## Instructions for the task:
Starting at the line containing "(2) For R98K, the" and ending at the line containing "S53D+G54N alongside target", transcribe the listing below exactly. Keep both end lines, skip the pictures, and copy nothing else.

'''

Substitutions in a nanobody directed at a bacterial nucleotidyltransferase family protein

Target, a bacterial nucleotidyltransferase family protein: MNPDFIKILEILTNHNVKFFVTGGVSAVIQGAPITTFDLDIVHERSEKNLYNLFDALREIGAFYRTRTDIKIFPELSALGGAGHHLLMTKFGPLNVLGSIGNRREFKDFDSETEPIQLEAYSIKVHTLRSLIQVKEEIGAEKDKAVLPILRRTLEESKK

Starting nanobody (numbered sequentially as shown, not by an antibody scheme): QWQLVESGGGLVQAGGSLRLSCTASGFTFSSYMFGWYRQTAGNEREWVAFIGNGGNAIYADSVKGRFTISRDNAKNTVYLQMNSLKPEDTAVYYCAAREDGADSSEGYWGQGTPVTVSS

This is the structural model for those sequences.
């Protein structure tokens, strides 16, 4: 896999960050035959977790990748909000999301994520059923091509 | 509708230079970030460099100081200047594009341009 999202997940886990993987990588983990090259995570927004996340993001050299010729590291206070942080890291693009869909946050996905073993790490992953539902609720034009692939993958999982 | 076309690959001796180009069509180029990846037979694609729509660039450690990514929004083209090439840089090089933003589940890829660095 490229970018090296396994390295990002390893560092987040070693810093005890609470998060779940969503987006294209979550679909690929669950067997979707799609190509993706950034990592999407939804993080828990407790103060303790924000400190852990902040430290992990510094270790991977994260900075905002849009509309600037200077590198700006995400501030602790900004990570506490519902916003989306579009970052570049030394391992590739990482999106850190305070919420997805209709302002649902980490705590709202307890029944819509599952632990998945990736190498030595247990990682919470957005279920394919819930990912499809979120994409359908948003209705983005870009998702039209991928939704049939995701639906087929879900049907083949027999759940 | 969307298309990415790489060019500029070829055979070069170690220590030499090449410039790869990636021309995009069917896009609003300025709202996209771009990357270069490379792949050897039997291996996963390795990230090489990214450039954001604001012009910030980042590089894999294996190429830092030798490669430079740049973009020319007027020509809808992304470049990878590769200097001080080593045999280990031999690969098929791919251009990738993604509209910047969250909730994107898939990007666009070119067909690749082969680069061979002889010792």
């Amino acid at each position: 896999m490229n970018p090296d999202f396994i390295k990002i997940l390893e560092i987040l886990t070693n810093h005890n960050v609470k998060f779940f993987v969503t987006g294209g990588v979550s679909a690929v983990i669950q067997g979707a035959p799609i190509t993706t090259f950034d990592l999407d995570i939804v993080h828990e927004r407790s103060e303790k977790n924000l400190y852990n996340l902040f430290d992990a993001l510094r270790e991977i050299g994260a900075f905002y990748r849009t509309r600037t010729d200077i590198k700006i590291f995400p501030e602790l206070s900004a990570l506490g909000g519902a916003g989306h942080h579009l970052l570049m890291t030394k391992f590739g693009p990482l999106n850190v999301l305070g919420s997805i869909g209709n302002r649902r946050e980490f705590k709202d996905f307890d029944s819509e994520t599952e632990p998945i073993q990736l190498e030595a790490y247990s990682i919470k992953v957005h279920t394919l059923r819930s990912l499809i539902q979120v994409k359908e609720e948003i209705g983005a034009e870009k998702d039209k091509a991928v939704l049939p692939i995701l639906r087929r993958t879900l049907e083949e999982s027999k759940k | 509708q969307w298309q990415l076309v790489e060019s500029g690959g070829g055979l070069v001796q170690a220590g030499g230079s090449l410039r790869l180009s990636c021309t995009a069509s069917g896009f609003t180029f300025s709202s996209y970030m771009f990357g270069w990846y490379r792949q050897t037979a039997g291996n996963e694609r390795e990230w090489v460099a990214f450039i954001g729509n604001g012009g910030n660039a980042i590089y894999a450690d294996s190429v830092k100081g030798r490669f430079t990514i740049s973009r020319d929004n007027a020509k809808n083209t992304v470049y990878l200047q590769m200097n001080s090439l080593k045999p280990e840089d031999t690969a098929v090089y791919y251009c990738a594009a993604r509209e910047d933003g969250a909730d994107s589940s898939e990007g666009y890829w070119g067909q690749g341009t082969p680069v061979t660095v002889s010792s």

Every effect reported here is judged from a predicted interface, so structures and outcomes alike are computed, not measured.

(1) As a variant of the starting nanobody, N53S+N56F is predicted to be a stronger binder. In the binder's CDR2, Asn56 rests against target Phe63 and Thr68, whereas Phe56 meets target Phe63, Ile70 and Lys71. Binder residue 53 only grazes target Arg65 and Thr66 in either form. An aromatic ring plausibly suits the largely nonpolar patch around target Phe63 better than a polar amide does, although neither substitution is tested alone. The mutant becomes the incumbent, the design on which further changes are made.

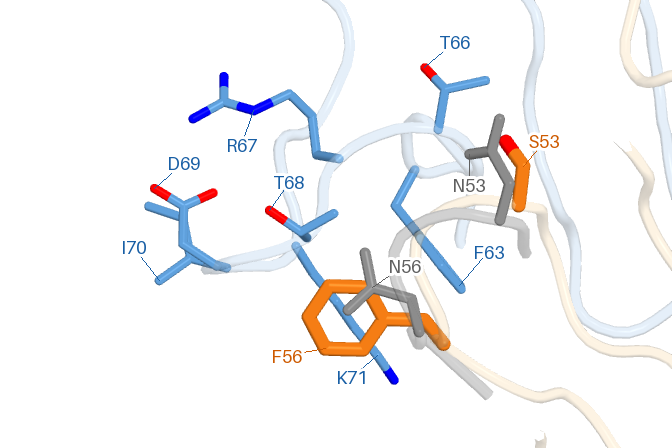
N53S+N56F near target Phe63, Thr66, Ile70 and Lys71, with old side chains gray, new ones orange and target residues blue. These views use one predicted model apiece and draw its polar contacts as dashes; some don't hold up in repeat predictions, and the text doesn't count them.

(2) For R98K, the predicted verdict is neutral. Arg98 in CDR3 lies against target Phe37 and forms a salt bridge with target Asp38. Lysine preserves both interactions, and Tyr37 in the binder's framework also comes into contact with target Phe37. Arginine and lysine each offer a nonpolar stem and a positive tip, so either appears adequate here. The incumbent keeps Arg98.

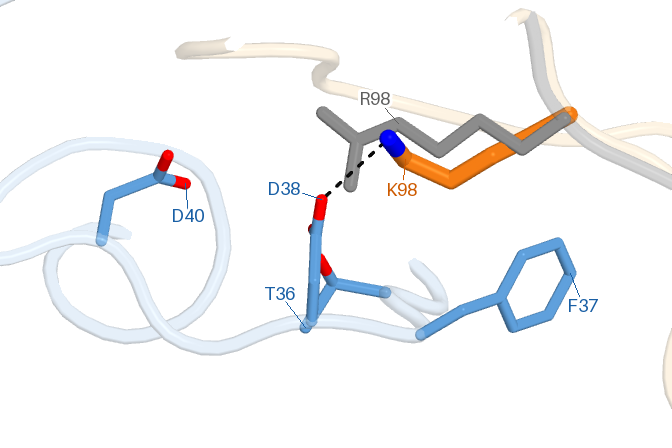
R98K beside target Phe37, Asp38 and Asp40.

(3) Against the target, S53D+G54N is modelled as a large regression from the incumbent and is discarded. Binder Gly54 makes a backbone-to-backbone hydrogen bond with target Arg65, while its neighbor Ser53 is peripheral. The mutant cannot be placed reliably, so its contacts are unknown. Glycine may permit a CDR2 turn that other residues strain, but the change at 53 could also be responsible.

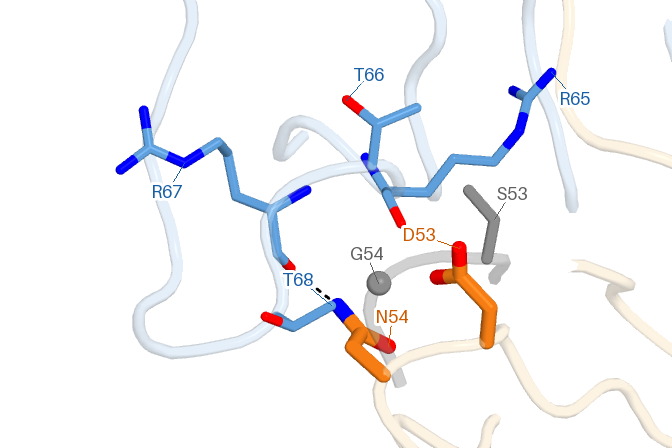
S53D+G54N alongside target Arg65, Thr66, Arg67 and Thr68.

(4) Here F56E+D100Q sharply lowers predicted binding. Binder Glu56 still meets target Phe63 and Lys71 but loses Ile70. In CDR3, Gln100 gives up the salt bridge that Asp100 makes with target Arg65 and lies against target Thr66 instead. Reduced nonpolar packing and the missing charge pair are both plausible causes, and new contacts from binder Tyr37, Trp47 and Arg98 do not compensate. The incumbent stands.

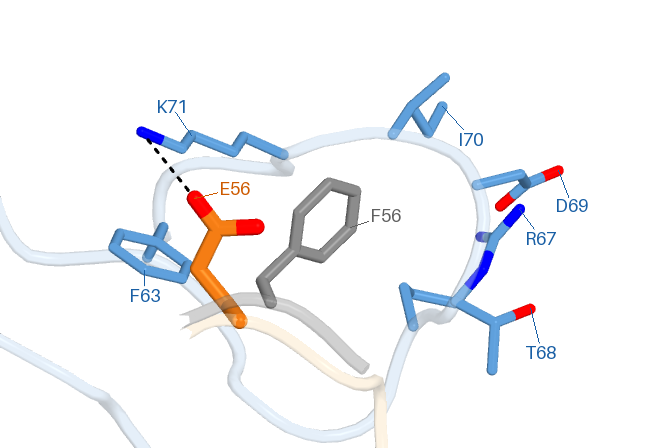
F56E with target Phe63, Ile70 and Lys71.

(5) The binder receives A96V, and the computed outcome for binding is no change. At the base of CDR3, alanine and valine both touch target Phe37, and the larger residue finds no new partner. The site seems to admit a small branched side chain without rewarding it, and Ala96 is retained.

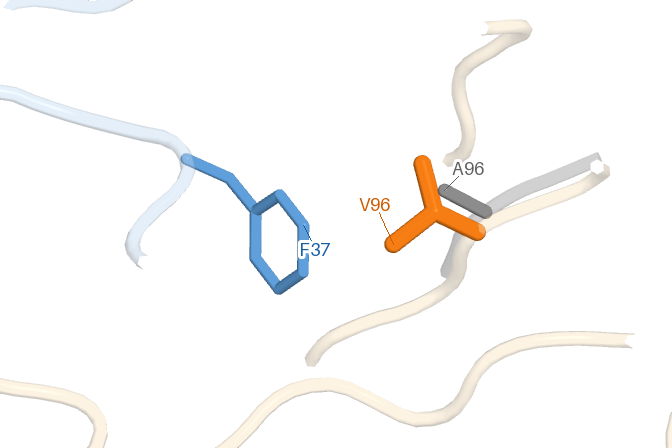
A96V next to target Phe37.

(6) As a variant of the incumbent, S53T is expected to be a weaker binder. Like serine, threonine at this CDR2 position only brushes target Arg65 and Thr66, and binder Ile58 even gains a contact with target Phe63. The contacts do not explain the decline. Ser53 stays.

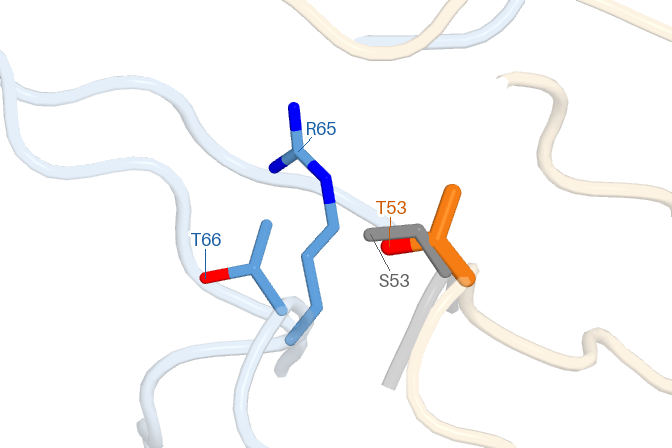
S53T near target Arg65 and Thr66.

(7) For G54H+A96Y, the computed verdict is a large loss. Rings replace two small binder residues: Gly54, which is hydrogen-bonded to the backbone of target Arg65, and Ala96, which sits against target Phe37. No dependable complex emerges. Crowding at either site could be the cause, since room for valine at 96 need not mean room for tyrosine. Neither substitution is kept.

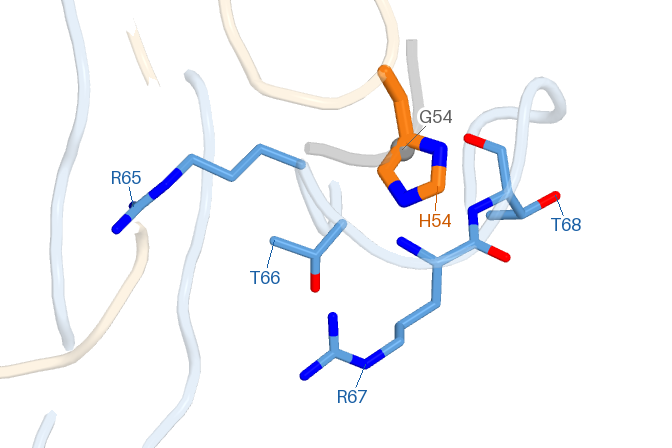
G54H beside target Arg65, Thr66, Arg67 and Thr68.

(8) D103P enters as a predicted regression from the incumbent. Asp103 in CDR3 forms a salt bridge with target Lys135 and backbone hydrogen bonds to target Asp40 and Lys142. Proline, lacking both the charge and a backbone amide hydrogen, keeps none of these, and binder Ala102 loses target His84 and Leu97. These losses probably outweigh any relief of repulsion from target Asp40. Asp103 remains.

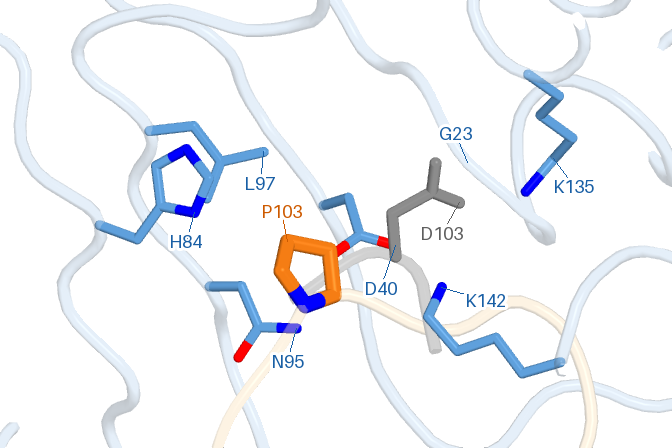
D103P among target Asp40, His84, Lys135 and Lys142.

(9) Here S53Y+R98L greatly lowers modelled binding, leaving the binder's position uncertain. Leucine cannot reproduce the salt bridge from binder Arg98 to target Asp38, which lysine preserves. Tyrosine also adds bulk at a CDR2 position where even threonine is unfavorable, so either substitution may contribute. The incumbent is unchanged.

'''

## Answer to the exercise:
(2) For R98K, the predicted verdict is neutral. Arg98 in CDR3 lies against target Phe37 and forms a salt bridge with target Asp38. Lysine preserves both interactions, and Tyr37 in the binder's framework also comes into contact with target Phe37. Arginine and lysine each offer a nonpolar stem and a positive tip, so either appears adequate here. The incumbent keeps Arg98.

R98K beside target Phe37, Asp38 and Asp40.

(3) Against the target, S53D+G54N is modelled as a large regression from the incumbent and is discarded. Binder Gly54 makes a backbone-to-backbone hydrogen bond with target Arg65, while its neighbor Ser53 is peripheral. The mutant cannot be placed reliably, so its contacts are unknown. Glycine may permit a CDR2 turn that other residues strain, but the change at 53 could also be responsible.

S53D+G54N alongside target Arg65, Thr66, Arg67 and Thr68.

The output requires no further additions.